▶ [What you need to do] Given the records below, would you repeat exactly the lines that begin at the one containing "Once D35E/K56L/I60L was" and end at the one containing "I60L among target", inclusive?

(Records from a data source)
[Start of section]

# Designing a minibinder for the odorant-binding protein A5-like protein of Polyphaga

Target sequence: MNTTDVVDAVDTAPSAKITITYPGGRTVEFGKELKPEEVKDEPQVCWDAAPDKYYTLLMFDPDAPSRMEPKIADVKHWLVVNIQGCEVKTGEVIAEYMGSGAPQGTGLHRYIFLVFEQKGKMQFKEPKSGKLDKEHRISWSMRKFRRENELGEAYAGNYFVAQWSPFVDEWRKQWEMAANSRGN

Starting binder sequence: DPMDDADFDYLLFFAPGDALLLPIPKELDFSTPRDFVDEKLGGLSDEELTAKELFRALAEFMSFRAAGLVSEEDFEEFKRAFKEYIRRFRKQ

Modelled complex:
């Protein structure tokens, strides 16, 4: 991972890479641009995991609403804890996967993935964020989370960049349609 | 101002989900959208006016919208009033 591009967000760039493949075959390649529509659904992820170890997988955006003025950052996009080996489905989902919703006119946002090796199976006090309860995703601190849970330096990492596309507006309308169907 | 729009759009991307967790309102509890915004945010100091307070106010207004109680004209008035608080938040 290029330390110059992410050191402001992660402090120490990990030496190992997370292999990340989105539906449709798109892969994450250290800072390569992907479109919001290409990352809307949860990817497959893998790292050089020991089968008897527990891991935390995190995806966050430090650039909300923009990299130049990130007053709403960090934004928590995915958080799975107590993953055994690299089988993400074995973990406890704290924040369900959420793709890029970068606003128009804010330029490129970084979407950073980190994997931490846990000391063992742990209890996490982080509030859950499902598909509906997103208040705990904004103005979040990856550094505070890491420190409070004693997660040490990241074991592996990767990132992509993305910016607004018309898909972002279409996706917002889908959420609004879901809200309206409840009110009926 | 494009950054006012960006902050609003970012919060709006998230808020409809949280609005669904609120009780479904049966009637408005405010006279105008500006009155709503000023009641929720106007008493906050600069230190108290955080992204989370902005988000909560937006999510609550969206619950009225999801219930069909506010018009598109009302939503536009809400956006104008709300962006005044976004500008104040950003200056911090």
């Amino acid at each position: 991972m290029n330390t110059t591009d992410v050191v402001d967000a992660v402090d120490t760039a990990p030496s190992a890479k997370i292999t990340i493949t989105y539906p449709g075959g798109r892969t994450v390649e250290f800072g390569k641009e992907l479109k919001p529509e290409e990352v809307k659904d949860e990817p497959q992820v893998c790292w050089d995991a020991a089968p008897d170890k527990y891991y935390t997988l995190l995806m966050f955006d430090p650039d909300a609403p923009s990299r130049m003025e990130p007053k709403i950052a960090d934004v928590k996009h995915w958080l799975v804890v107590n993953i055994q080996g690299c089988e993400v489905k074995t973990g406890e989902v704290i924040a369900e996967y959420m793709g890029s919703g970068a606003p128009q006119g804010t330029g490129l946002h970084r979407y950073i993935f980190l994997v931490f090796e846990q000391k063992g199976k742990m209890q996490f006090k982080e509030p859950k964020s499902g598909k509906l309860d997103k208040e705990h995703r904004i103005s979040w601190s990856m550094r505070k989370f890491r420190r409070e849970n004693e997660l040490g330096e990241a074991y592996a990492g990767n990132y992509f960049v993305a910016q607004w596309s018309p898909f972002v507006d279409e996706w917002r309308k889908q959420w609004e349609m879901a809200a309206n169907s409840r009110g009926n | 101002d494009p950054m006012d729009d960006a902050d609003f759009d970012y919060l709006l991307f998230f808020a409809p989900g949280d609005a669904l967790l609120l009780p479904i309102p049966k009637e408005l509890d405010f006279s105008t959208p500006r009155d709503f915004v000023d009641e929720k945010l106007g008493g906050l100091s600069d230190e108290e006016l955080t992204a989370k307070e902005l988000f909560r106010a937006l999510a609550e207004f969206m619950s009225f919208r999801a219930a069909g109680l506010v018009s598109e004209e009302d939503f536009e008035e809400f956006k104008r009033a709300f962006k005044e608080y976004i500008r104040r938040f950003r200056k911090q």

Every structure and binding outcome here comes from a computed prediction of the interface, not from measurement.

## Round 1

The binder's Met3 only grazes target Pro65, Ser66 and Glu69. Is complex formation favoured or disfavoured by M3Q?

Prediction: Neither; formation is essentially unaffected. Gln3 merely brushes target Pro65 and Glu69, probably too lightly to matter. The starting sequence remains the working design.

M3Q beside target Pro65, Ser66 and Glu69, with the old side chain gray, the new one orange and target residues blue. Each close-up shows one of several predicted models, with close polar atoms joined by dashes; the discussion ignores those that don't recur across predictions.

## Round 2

[End of section]
[Start of section]

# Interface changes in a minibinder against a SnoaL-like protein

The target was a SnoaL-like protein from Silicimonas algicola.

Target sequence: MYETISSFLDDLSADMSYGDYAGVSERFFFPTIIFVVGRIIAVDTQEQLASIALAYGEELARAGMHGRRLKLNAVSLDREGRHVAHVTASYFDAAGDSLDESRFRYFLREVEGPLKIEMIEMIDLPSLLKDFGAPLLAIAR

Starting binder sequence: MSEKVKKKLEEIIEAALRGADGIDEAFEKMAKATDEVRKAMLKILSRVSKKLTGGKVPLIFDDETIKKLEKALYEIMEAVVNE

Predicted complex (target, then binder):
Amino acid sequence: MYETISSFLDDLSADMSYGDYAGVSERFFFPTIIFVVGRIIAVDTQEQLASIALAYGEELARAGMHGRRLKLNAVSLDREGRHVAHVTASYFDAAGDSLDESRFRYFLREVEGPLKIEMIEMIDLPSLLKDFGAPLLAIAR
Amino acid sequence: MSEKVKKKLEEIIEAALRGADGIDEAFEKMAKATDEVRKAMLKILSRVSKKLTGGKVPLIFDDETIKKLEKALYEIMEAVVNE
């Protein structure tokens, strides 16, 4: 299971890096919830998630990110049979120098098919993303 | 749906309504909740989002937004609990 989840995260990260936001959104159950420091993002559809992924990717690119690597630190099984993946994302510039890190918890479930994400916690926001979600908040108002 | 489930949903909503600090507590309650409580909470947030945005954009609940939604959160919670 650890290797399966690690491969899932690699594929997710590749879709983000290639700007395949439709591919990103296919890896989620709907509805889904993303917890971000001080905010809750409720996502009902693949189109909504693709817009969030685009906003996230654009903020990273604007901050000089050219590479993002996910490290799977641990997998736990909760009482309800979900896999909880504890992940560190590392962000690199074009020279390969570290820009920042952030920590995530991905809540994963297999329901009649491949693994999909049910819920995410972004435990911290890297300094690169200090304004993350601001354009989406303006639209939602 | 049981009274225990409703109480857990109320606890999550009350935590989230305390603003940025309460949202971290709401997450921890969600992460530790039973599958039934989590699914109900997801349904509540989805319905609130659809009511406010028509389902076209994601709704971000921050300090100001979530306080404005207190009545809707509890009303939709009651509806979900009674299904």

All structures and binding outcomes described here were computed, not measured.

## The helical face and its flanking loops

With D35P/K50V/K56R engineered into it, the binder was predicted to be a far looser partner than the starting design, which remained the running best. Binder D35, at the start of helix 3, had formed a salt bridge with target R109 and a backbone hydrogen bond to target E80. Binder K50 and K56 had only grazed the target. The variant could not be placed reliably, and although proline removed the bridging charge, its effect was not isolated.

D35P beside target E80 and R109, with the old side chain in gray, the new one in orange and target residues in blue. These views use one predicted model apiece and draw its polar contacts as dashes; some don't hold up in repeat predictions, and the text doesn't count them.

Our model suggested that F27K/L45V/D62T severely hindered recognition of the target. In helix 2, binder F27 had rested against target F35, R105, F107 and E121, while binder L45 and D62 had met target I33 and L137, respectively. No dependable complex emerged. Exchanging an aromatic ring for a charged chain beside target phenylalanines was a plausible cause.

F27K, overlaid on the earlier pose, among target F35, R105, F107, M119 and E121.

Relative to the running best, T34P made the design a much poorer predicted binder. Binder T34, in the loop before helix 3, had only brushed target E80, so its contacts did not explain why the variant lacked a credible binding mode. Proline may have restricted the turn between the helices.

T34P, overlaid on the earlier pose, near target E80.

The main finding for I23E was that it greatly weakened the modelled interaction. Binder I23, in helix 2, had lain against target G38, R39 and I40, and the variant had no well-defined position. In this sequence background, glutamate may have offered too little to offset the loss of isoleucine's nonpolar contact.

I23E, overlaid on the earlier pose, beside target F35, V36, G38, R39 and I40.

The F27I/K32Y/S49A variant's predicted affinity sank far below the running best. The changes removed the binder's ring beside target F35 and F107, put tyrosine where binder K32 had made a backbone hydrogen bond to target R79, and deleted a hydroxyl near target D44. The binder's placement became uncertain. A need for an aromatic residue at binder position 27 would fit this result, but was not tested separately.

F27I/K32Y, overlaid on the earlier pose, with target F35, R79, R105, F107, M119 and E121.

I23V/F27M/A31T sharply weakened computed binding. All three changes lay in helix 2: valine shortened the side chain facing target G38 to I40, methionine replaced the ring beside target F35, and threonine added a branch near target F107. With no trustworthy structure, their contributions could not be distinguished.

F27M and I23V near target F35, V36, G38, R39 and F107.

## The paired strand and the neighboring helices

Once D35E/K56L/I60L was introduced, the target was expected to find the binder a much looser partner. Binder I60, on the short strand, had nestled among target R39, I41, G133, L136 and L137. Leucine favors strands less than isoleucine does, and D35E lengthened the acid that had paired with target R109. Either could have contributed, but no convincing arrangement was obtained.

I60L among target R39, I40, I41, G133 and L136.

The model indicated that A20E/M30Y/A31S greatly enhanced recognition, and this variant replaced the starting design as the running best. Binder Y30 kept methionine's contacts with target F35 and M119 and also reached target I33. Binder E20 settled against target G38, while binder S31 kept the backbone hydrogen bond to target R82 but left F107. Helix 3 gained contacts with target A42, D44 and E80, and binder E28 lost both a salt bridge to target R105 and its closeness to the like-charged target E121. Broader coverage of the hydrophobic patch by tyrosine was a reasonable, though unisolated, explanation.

[End of section]
[Start of section]

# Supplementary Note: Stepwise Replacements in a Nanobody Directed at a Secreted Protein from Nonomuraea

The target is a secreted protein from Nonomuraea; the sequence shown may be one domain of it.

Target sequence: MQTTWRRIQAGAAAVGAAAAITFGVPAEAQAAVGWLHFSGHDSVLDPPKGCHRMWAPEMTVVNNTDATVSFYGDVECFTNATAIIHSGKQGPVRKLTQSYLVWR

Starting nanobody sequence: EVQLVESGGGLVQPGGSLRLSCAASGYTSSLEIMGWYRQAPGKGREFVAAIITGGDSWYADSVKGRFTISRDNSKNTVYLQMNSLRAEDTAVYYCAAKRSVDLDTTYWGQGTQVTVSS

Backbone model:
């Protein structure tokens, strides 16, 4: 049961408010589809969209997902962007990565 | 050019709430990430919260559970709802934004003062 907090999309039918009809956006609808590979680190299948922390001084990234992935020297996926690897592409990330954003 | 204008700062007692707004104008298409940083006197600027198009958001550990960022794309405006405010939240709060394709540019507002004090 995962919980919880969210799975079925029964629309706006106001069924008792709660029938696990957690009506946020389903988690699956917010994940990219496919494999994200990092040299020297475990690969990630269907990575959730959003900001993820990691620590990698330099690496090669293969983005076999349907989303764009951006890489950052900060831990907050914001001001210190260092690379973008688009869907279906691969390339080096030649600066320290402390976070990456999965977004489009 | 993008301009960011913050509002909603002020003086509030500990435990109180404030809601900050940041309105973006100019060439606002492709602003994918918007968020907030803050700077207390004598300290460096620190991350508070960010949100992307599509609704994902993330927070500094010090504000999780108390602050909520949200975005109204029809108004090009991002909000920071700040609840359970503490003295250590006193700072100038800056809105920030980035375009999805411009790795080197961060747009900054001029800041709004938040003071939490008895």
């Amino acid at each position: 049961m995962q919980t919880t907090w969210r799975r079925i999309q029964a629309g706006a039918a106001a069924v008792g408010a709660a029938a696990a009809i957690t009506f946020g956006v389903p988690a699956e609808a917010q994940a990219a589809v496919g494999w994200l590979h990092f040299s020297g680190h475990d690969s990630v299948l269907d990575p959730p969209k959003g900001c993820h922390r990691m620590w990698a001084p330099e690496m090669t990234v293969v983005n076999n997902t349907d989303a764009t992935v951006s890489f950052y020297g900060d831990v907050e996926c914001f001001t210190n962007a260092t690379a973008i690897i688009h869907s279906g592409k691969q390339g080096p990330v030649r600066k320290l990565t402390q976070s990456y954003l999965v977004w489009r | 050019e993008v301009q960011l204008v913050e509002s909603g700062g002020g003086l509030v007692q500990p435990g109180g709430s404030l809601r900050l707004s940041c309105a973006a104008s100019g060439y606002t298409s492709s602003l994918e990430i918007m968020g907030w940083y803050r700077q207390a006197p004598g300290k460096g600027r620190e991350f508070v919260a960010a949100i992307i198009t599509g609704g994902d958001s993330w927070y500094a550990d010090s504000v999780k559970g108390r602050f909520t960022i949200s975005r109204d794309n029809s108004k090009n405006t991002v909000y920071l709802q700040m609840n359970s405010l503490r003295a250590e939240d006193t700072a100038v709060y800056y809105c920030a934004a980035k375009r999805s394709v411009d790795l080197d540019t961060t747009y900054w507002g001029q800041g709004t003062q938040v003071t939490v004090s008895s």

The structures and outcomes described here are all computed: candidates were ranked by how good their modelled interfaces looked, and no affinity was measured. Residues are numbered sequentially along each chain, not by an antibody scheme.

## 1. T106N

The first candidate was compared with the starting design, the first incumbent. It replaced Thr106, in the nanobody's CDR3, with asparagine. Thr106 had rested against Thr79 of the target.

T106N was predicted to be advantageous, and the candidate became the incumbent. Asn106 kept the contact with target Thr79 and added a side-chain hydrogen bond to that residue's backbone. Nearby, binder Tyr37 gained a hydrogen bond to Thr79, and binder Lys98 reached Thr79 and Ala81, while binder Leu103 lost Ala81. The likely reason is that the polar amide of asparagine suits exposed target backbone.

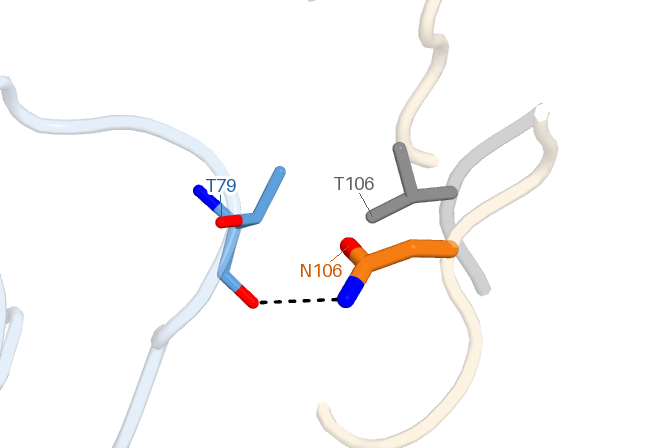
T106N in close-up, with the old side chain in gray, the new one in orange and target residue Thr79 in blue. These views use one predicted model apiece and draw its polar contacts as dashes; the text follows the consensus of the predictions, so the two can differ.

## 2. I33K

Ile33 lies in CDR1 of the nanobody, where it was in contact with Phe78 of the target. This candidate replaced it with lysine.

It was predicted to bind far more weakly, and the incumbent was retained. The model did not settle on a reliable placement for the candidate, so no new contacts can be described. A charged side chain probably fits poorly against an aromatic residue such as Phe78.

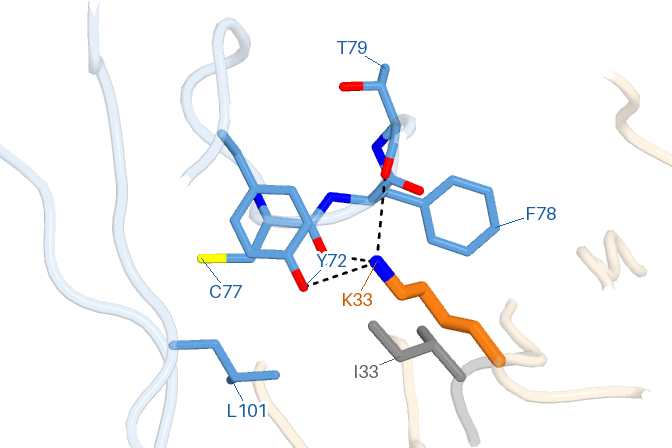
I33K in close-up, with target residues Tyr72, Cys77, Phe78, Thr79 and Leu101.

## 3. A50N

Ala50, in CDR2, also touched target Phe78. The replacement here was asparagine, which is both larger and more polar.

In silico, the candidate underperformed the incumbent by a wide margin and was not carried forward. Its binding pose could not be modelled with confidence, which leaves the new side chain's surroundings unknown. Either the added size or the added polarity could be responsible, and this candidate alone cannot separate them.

[End of section]

▶ [Answer space]
Once D35E/K56L/I60L was introduced, the target was expected to find the binder a much looser partner. Binder I60, on the short strand, had nestled among target R39, I41, G133, L136 and L137. Leucine favors strands less than isoleucine does, and D35E lengthened the acid that had paired with target R109. Either could have contributed, but no convincing arrangement was obtained.

I60L among target R39, I40, I41, G133 and L136.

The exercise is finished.